Wiping at the dried blood caked on my face, I scowled. All this time, everything I’d been through was a lie. Had it all been that pointless? No one could have known this was the end fate had in store for me…for Lorelei.

That room… I couldn’t help dwelling on the words Greggor had spat out at me.

He sold her to Jacques Lafayette. My little girl, Hangman. He sold her into sexual slavery. I saved her from Lafayette’s clutches while you ran away with your tail between your legs like a dog. You led her into this. You are the only one to blame.

I thought she was dead. I’d seen her body, but Sykes had drugged her with tetrodotoxin, a drug that slowed the recipient’s heartbeat to almost nothing—a drug that mimicked death.
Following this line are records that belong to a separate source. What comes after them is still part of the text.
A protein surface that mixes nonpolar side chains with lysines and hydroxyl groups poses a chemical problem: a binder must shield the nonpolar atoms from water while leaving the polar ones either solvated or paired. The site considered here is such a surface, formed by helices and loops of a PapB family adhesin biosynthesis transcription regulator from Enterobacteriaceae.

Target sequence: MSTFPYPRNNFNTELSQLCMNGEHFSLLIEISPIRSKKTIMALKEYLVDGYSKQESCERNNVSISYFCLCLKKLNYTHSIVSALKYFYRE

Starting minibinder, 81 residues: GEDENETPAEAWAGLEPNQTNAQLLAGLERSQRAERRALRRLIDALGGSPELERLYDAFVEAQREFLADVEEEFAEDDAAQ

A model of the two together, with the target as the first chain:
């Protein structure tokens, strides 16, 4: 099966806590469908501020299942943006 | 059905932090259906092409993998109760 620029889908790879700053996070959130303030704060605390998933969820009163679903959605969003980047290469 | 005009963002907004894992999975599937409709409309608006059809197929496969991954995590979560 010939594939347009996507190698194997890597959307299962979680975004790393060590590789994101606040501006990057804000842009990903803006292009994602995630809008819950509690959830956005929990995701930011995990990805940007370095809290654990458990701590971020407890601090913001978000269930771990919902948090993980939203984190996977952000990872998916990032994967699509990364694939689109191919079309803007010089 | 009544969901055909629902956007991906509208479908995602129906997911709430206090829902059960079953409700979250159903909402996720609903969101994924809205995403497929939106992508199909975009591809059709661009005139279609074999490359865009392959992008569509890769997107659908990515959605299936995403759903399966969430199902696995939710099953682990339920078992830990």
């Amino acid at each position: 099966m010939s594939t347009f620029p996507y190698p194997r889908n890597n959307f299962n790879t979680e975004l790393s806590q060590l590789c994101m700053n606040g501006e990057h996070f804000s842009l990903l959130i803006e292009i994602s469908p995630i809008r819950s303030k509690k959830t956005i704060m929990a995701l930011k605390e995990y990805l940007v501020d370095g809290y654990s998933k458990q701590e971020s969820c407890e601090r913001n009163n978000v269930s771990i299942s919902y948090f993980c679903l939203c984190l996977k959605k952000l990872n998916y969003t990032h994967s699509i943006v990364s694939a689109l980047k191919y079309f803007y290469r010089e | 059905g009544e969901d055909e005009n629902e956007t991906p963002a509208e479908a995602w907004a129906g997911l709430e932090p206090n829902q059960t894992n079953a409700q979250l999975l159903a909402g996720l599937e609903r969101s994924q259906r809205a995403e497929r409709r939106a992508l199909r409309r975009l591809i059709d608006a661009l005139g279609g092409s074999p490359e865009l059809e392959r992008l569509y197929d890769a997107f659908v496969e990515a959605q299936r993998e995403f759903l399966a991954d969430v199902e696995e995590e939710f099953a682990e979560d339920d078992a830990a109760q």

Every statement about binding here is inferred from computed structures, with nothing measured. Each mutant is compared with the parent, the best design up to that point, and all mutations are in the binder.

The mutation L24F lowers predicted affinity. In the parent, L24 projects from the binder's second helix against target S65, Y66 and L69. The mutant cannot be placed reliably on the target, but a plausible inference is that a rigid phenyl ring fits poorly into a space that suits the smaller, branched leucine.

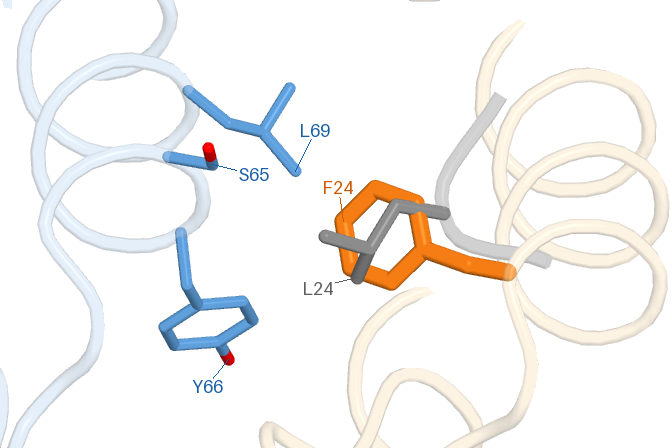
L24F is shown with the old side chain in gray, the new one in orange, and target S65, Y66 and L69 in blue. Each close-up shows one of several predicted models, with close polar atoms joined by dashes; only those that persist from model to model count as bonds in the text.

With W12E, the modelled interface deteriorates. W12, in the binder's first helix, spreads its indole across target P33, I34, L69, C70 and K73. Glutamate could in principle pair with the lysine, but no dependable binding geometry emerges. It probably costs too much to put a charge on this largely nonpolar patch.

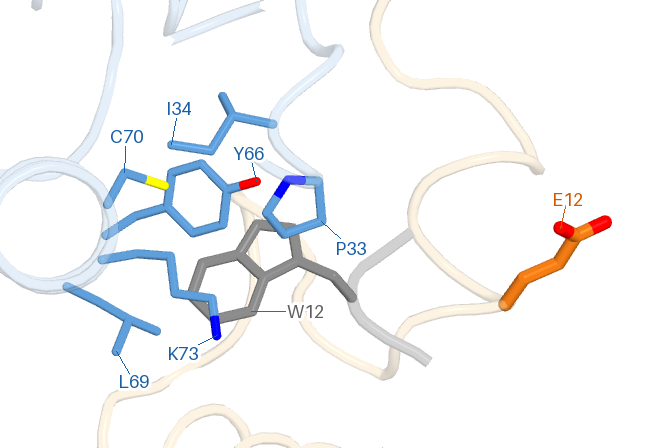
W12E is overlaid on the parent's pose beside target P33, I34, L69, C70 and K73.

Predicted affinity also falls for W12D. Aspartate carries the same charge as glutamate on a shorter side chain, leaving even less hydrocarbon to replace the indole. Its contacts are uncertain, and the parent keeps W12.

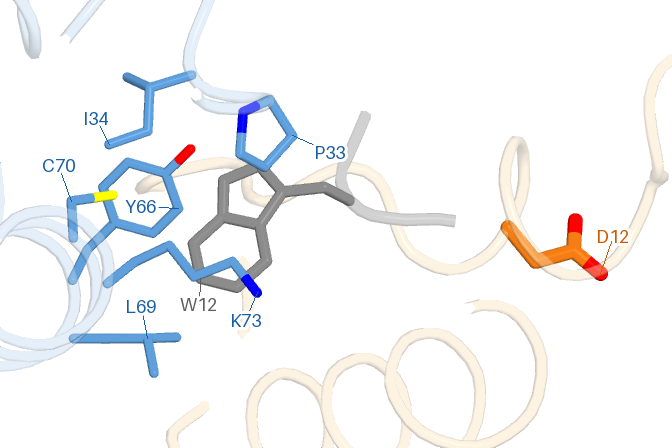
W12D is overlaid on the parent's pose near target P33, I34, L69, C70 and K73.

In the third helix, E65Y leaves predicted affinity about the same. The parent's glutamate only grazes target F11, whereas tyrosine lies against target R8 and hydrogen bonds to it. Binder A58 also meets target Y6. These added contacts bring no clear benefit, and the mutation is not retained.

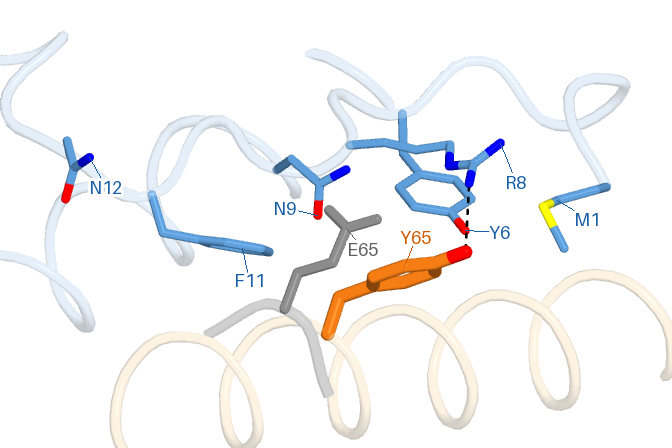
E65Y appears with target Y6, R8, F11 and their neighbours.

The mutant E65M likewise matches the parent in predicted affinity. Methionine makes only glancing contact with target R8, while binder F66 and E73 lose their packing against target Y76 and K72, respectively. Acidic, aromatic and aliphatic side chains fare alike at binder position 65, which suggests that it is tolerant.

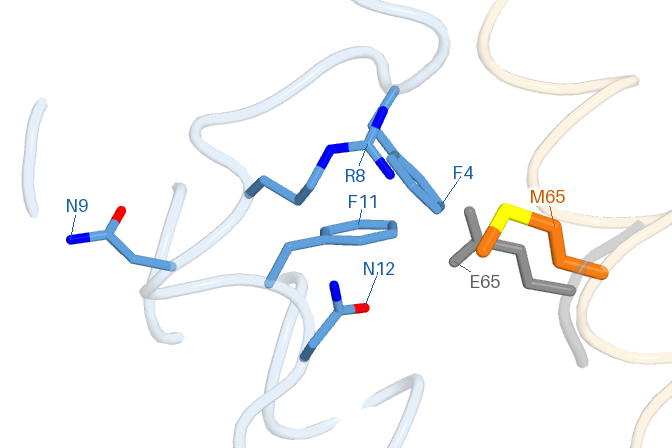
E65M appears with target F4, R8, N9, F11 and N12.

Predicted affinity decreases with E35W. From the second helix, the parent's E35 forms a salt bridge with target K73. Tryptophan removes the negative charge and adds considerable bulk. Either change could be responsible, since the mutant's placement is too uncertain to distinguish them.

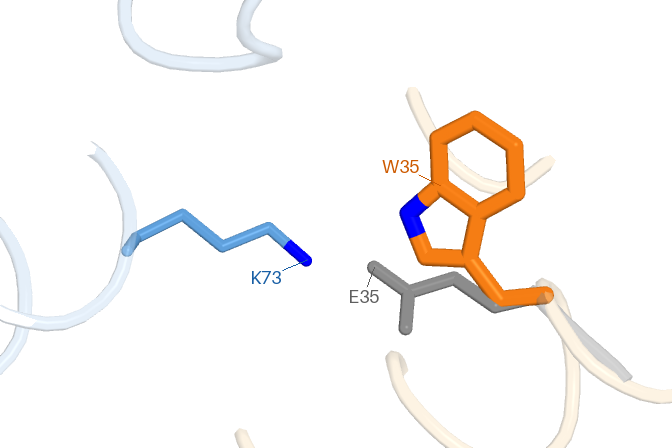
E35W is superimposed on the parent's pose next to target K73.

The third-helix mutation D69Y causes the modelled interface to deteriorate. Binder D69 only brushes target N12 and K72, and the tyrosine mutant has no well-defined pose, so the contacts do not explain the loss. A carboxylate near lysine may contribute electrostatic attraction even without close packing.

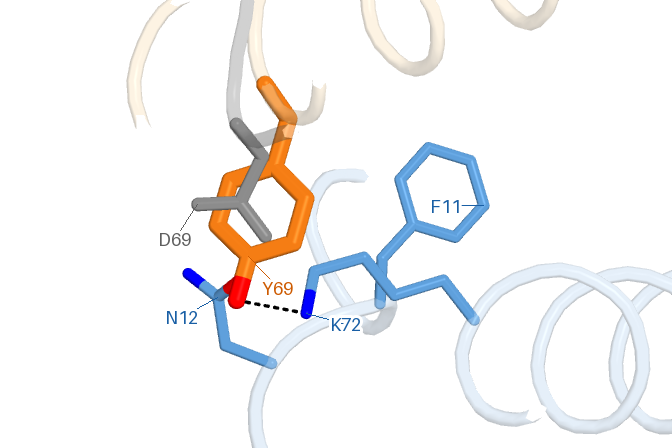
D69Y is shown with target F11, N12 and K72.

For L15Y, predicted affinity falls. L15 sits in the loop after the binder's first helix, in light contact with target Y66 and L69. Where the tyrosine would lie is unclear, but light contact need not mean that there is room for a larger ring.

I was a fool. All this time, I was a fool.

I’d gone to her funeral, her very real-looking funeral. I was on the run from Royal Blood, from the Necromancers, from Intelligence, so I’d remained in the car, watching them lower her casket into the ground from afar. I’d been a shell of a man for so long that when I’d reawakened from my haze, it’d been into something else. A darker version of myself.

Without a normal life to maintain, I could be anything I wanted to be without fear of being exposed. I could be a murderous psychopath and revel in it…and I did.

We both died that night, and both of us were reborn from the misery that followed.